The first step in explaining increased pain acceptance uses the creative hopelessness concept. During the first sessions, the patient learns that trying to control or avoid pain does not reduce the pain and, instead, results in being involved in it [26]. Furthermore, self-as-context and cognitive defusion play a role in pain perception and adapting it. The patients learn that experiencing pain is not the same as their existence and totality [28, 45, 46].

As a result of ACT, the patients learn that there is a difference between one’s existential nature and their experiences, affects, feelings, and thoughts, and feeling the pain does not indicate a total weakness in their personality. Furthermore, the patients learn to be self-observers of experiencing pain, without judgment. Using techniques like the white room, they also learn to experience pain solely in the present moment, similar to other emotions like sadness, happiness, kindness, and anger without trying to reduce it. Various studies have indicated that this leads to increased pain tolerance and decreased pain perception [47, 48].

Finally, the patients learn to identify and clarify their values and act on them. In a study on ACT, Wetherell indicated that patients with chronic pain who mostly live according to their values are less likely to catastrophize pain and more likely to accept it [24].

This research indicated that emphasizing acceptance and living according to personal values despite the pain and using self-as-context and cognitive defusion techniques could significantly lower the pain perception and increase social and work functioning in the patients.

Future studies measuring concepts related to acceptance and pain tolerance are recommended in patients with PDN. These concepts include self-kindness and common humanity based on a mindful self-compassion approach. Moreover, in the current protocol, acceptance is the main emphasized component for the first three sessions; it is recommended that future investigations use mid-test to focus on acceptance solely without involving the other therapeutic components and measuring if it can predict the reduction of pain severity in the ACT model for pain in neuropathy. Moreover, according to van Laake-Geelen’s research in 2019, utilizing physical, behavioral techniques such as exercise therapy accompanied by ACT results in improved diabetic neuropathy pain management [49].

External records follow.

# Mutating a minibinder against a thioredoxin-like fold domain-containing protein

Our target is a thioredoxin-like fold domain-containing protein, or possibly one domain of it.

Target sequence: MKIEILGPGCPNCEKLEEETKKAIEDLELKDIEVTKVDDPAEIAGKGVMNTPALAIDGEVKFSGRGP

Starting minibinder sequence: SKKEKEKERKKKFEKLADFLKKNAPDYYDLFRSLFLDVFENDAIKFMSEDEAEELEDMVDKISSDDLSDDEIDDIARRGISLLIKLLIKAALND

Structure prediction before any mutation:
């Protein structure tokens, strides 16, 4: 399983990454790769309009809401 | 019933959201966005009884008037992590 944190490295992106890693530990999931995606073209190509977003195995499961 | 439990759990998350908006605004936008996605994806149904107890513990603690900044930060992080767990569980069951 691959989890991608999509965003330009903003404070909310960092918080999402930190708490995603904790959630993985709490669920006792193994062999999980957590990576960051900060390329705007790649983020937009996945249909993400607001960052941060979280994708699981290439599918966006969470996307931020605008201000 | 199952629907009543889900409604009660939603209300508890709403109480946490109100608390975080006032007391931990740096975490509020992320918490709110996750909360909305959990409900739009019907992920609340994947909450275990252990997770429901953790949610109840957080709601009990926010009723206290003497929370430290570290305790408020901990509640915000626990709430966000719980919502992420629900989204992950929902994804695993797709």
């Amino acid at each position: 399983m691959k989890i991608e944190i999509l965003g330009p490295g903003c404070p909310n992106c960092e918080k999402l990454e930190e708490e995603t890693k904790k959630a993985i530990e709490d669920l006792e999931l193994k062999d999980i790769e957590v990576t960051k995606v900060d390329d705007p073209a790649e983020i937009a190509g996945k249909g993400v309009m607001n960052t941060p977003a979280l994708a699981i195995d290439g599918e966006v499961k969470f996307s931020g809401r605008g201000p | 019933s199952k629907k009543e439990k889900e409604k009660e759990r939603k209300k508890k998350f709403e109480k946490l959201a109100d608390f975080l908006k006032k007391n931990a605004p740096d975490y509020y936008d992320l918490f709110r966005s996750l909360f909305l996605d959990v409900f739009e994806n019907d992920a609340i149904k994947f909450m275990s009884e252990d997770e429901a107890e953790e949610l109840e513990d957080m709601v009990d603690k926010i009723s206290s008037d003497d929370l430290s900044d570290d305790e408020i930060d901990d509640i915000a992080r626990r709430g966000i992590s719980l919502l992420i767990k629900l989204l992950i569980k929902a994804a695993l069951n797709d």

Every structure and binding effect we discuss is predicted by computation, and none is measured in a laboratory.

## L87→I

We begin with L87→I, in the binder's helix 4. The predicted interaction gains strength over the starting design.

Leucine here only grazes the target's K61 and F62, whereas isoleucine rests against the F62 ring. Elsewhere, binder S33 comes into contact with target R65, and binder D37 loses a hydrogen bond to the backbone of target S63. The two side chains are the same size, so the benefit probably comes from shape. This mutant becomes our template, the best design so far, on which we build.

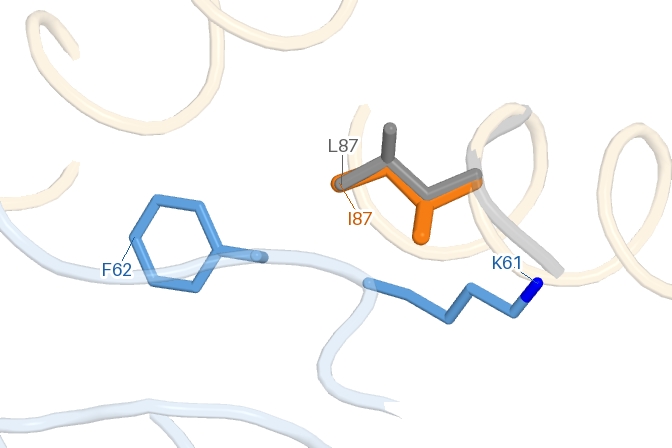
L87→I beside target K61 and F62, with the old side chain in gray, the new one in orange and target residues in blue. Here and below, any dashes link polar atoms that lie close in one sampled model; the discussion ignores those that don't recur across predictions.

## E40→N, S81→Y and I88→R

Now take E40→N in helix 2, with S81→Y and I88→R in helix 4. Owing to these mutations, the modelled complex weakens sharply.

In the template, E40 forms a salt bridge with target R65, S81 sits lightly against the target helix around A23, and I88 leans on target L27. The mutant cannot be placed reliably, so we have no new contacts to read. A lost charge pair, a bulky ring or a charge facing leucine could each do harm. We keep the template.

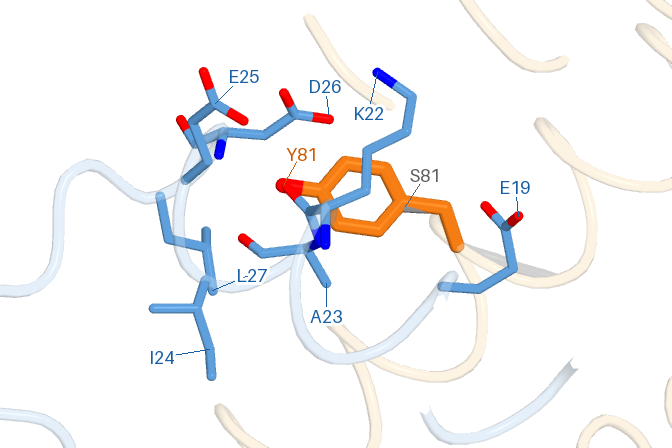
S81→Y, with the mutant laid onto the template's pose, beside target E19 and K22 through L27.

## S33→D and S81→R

The limitations of the current research include using no measure of actual daily functioning, disability, and emotional functioning, utilizing self-report scales, reduction in sample size due to high dropout rate during screening regarding inclusion and exclusion criteria for neuropathy pain, low educability of the clinical sample due to the age range and being aged and not having an extended follow-up for examining the stability of pain acceptance on decreasing pain perception.

Conclusions

The results indicated that acceptance and commitment therapy could be used as a psychological intervention alongside pharmacotherapy to improve pain acceptance and reduce pain perception in patients with painful diabetic neuropathy.